- Task requirements -
From the line containing "Analyst: No, predicted" down to the last line of the entries, print each line exactly and leave the pictures out.

Recorded data
·····

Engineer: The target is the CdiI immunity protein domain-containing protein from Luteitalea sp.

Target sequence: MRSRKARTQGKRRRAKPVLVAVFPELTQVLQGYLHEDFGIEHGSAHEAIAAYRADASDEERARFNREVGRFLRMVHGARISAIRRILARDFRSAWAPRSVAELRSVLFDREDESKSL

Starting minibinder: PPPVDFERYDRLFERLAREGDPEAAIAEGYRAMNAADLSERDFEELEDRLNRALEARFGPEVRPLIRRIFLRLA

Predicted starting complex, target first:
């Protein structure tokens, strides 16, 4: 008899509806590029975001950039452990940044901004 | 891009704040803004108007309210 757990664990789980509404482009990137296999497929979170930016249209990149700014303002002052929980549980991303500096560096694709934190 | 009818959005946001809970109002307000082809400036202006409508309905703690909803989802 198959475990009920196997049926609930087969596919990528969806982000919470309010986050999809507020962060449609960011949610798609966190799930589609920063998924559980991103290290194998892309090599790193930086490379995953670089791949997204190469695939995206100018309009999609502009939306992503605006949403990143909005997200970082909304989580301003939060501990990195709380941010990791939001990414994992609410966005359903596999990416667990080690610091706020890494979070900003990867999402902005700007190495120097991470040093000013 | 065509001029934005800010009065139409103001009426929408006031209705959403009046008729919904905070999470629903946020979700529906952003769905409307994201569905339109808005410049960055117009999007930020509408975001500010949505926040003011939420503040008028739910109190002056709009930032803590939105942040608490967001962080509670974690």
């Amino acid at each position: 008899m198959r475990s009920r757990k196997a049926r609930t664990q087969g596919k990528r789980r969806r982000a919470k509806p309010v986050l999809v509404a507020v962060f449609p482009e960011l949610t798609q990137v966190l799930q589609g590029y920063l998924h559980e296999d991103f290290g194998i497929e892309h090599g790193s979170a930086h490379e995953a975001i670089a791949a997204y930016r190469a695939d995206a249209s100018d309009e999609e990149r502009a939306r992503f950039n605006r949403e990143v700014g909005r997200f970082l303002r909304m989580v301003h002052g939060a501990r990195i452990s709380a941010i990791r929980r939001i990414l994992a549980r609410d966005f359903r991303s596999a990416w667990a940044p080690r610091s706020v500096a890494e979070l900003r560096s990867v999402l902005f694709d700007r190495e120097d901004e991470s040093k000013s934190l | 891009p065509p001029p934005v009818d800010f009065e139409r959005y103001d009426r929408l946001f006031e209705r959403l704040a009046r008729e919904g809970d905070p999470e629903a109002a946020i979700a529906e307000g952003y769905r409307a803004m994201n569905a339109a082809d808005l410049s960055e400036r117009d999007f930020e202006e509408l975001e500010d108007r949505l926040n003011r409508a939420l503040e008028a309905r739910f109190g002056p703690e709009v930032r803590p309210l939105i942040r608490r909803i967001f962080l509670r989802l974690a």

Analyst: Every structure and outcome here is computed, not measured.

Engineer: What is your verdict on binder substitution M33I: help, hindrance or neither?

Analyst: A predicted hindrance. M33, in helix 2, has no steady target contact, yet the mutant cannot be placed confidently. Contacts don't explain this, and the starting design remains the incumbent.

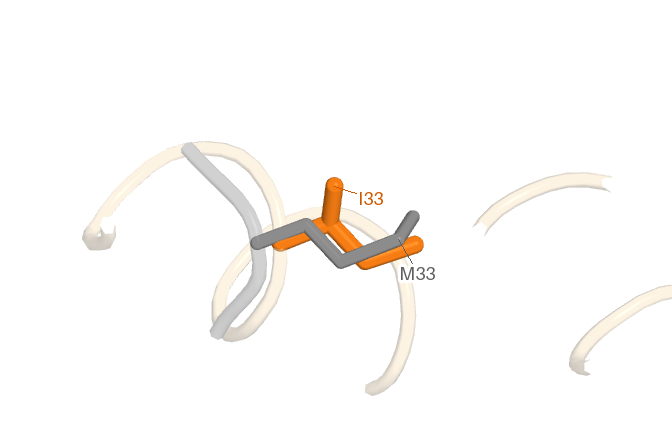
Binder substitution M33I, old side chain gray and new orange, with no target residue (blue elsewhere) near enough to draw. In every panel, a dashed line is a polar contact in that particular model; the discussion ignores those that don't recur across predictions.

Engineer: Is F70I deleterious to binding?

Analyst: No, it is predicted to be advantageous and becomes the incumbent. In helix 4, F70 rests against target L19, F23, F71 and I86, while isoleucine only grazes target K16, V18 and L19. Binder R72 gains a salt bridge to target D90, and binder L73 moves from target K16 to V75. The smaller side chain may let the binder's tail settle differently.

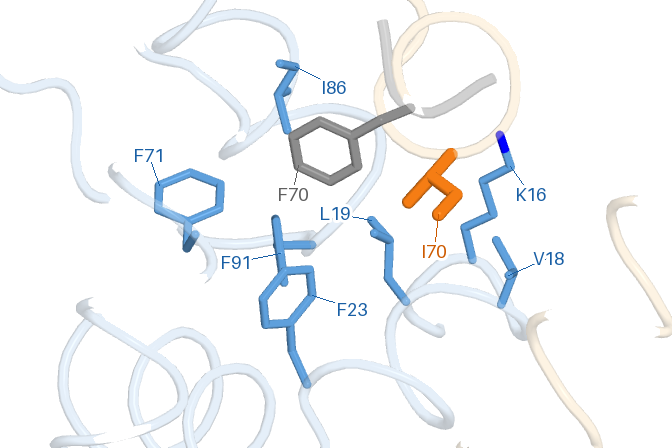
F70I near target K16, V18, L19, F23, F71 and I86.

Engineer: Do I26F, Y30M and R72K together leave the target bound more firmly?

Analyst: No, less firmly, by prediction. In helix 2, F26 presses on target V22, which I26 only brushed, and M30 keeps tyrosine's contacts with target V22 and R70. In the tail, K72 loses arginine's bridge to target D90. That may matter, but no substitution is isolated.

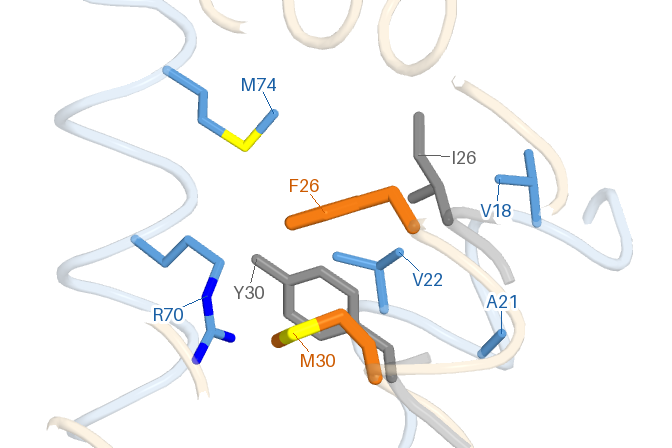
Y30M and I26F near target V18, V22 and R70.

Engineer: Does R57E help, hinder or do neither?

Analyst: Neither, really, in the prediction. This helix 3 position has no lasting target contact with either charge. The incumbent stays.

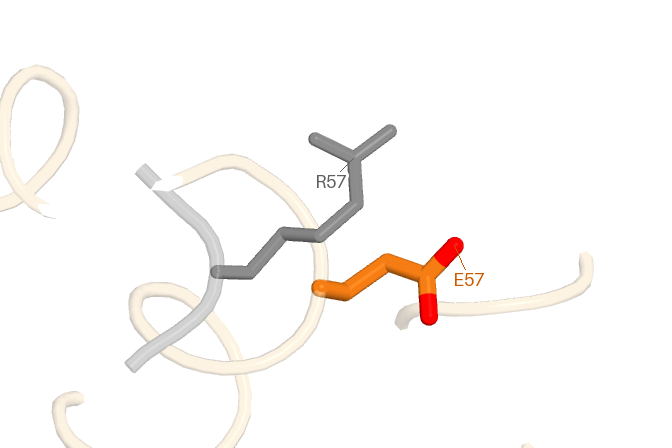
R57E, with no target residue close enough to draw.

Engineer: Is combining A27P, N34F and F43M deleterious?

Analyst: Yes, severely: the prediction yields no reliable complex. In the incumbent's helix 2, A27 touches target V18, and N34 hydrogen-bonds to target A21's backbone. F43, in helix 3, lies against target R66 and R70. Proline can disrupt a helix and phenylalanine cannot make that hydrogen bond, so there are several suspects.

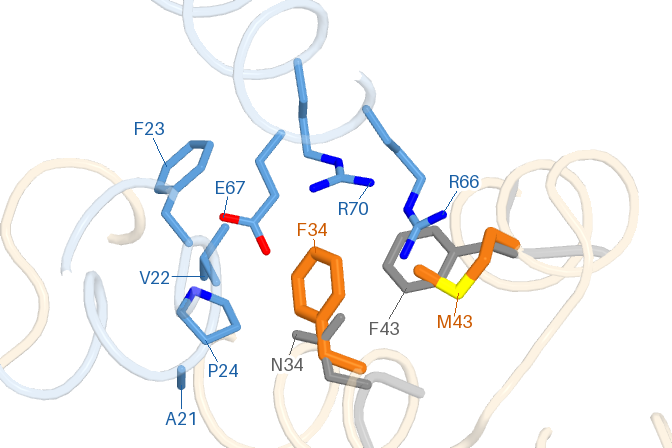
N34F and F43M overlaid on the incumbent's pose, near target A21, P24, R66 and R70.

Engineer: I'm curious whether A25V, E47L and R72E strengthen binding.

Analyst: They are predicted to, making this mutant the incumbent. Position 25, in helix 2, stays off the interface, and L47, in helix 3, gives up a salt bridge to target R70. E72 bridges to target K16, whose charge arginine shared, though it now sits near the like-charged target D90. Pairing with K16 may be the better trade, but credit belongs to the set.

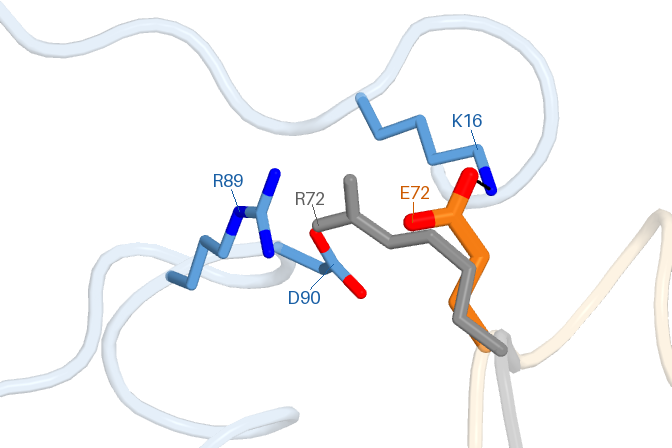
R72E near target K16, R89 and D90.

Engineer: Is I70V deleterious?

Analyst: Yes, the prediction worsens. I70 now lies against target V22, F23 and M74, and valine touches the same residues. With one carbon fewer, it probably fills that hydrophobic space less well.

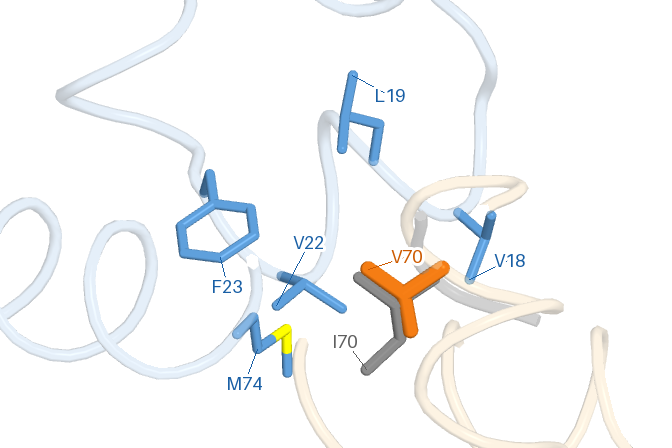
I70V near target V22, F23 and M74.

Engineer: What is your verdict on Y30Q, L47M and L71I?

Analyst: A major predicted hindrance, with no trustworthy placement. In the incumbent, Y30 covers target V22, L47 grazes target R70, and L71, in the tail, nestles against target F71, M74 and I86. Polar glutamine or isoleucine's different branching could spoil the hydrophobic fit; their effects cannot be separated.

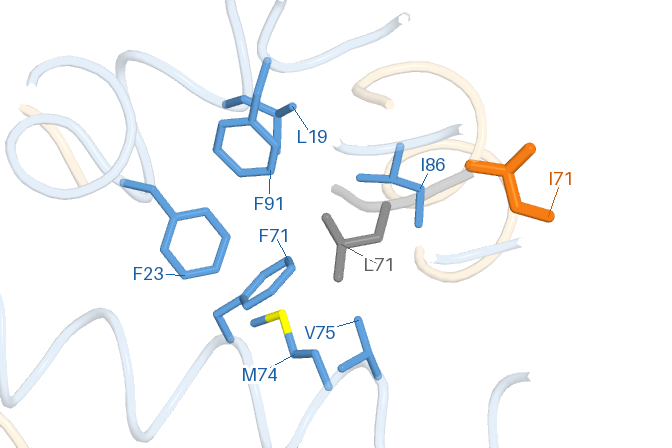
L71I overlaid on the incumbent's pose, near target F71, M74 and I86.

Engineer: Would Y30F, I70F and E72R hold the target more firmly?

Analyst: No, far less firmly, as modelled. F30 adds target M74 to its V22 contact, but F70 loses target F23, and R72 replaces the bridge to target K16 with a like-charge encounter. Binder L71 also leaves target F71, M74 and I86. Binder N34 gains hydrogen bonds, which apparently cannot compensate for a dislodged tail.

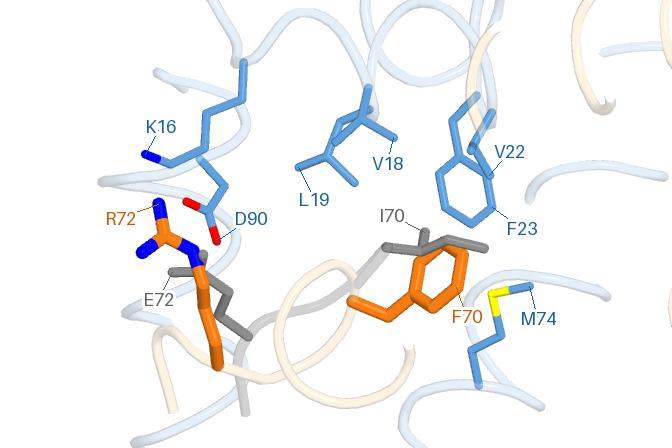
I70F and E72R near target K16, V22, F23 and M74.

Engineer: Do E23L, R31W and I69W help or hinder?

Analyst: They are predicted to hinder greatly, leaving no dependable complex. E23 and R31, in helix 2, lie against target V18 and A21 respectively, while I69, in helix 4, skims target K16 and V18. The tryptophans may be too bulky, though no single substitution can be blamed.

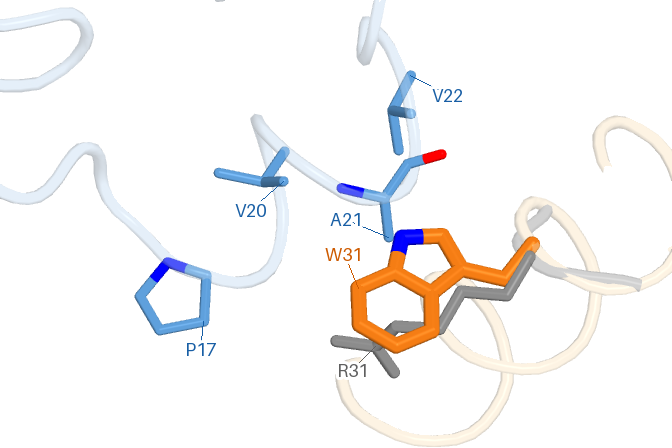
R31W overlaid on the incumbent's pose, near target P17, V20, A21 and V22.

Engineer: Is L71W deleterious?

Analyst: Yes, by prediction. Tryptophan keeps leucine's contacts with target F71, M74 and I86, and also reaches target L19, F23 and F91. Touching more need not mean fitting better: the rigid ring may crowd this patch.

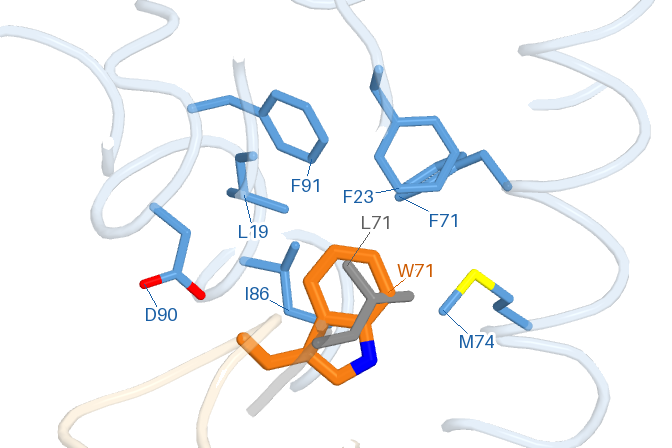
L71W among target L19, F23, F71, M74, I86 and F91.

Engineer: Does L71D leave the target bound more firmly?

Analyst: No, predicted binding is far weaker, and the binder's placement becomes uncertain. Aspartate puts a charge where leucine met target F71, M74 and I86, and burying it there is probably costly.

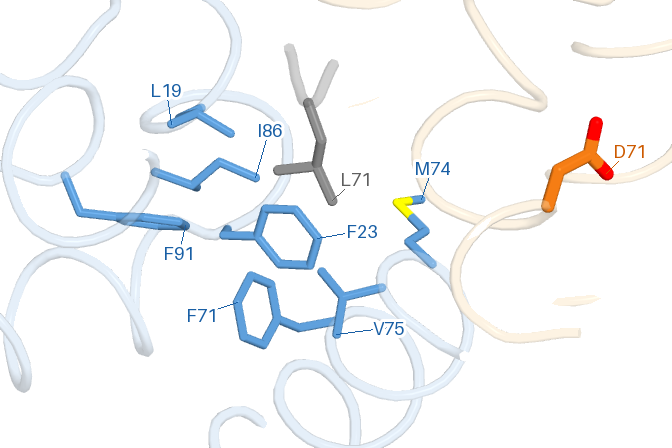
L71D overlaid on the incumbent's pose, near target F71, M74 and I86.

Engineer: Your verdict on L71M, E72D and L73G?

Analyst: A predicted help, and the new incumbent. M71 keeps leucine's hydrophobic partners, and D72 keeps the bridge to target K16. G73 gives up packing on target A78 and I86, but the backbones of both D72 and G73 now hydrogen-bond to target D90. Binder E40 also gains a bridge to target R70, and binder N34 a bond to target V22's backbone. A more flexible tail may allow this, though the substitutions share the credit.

·····

- Output of the exercise -
Analyst: No, predicted binding is far weaker, and the binder's placement becomes uncertain. Aspartate puts a charge where leucine met target F71, M74 and I86, and burying it there is probably costly.

L71D overlaid on the incumbent's pose, near target F71, M74 and I86.

Engineer: Your verdict on L71M, E72D and L73G?

Analyst: A predicted help, and the new incumbent. M71 keeps leucine's hydrophobic partners, and D72 keeps the bridge to target K16. G73 gives up packing on target A78 and I86, but the backbones of both D72 and G73 now hydrogen-bond to target D90. Binder E40 also gains a bridge to target R70, and binder N34 a bond to target V22's backbone. A more flexible tail may allow this, though the substitutions share the credit.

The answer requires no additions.